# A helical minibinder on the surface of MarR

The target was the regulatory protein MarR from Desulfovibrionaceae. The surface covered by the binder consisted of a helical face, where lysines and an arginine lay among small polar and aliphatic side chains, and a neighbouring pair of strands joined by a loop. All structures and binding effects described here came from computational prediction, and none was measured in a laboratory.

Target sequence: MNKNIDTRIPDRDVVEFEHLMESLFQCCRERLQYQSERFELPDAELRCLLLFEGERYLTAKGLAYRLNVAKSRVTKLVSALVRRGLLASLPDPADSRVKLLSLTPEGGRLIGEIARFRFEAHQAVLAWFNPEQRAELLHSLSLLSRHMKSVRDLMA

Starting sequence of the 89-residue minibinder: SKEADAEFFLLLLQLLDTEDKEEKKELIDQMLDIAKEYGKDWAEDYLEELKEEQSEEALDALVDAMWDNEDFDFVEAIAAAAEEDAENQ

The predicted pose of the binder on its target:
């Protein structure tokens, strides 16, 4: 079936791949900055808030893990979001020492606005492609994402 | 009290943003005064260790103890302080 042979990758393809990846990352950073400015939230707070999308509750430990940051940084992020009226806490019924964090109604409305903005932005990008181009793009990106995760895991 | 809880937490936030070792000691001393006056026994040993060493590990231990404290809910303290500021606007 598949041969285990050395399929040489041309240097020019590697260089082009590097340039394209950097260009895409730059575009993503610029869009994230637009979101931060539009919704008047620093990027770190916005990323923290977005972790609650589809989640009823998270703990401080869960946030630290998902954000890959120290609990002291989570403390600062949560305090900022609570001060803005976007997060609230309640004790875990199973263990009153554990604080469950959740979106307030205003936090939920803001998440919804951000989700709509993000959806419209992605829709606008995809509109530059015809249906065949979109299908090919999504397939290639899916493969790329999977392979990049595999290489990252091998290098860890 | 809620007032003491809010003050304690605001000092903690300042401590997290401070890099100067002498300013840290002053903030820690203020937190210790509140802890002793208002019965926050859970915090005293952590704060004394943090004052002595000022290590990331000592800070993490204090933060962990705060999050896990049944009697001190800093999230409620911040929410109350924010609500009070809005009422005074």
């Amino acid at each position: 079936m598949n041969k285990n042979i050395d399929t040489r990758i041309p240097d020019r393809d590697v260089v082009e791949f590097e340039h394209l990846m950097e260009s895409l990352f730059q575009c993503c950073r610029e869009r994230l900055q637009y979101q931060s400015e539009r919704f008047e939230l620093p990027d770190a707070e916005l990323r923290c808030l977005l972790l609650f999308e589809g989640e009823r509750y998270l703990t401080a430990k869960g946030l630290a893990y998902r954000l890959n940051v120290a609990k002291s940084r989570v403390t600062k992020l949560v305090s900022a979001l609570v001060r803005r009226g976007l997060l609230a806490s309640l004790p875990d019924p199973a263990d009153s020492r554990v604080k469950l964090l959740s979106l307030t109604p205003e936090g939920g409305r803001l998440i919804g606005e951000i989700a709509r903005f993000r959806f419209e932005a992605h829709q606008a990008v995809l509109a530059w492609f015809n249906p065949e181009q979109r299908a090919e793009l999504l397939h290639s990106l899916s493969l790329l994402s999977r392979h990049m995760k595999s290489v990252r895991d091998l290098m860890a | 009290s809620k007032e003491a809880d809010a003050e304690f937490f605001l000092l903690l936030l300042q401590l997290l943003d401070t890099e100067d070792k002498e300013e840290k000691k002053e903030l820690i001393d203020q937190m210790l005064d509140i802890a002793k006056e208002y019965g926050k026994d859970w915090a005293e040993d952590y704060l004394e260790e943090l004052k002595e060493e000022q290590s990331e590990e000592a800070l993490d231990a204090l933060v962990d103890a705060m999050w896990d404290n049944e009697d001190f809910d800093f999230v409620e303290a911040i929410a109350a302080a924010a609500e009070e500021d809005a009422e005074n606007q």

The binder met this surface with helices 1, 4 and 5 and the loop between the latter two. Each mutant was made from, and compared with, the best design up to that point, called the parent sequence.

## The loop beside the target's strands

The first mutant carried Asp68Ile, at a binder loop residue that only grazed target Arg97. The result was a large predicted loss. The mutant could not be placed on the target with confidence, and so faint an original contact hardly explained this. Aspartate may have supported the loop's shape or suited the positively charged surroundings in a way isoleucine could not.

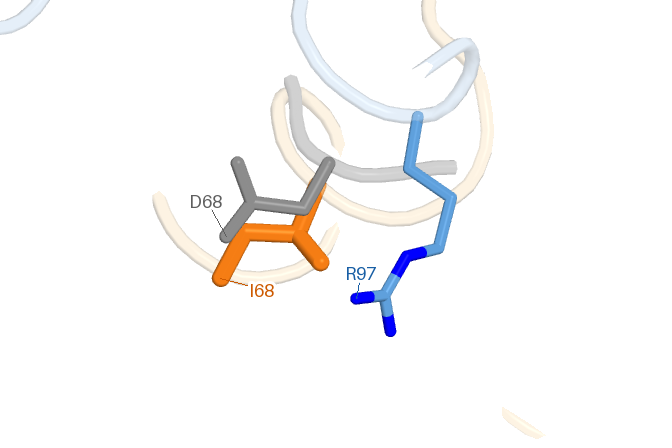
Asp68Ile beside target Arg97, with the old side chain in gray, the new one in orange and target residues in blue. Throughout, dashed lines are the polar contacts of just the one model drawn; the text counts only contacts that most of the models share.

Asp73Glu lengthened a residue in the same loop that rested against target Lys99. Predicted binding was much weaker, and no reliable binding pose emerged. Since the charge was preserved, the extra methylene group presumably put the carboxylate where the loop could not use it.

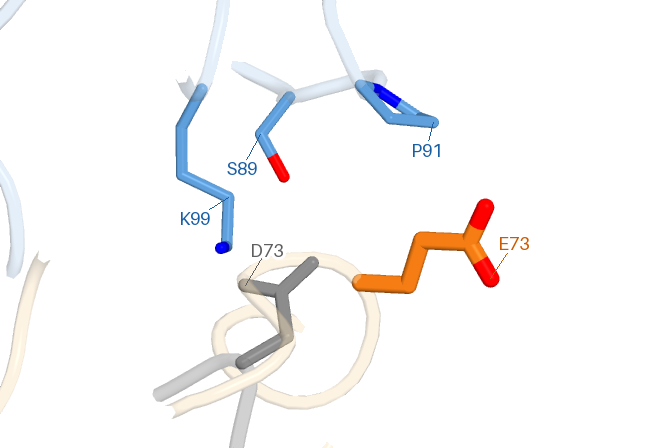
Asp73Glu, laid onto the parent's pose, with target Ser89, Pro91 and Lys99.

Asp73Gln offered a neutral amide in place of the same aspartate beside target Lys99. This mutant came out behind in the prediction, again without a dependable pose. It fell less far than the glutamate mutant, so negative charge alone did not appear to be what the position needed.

*Assignment*
Filtering the entries above by the word "minibinder", copy each line that matches.

*Task output*
# A helical minibinder on the surface of MarR
Starting sequence of the 89-residue minibinder: SKEADAEFFLLLLQLLDTEDKEEKKELIDQMLDIAKEYGKDWAEDYLEELKEEQSEEALDALVDAMWDNEDFDFVEAIAAAAEEDAENQ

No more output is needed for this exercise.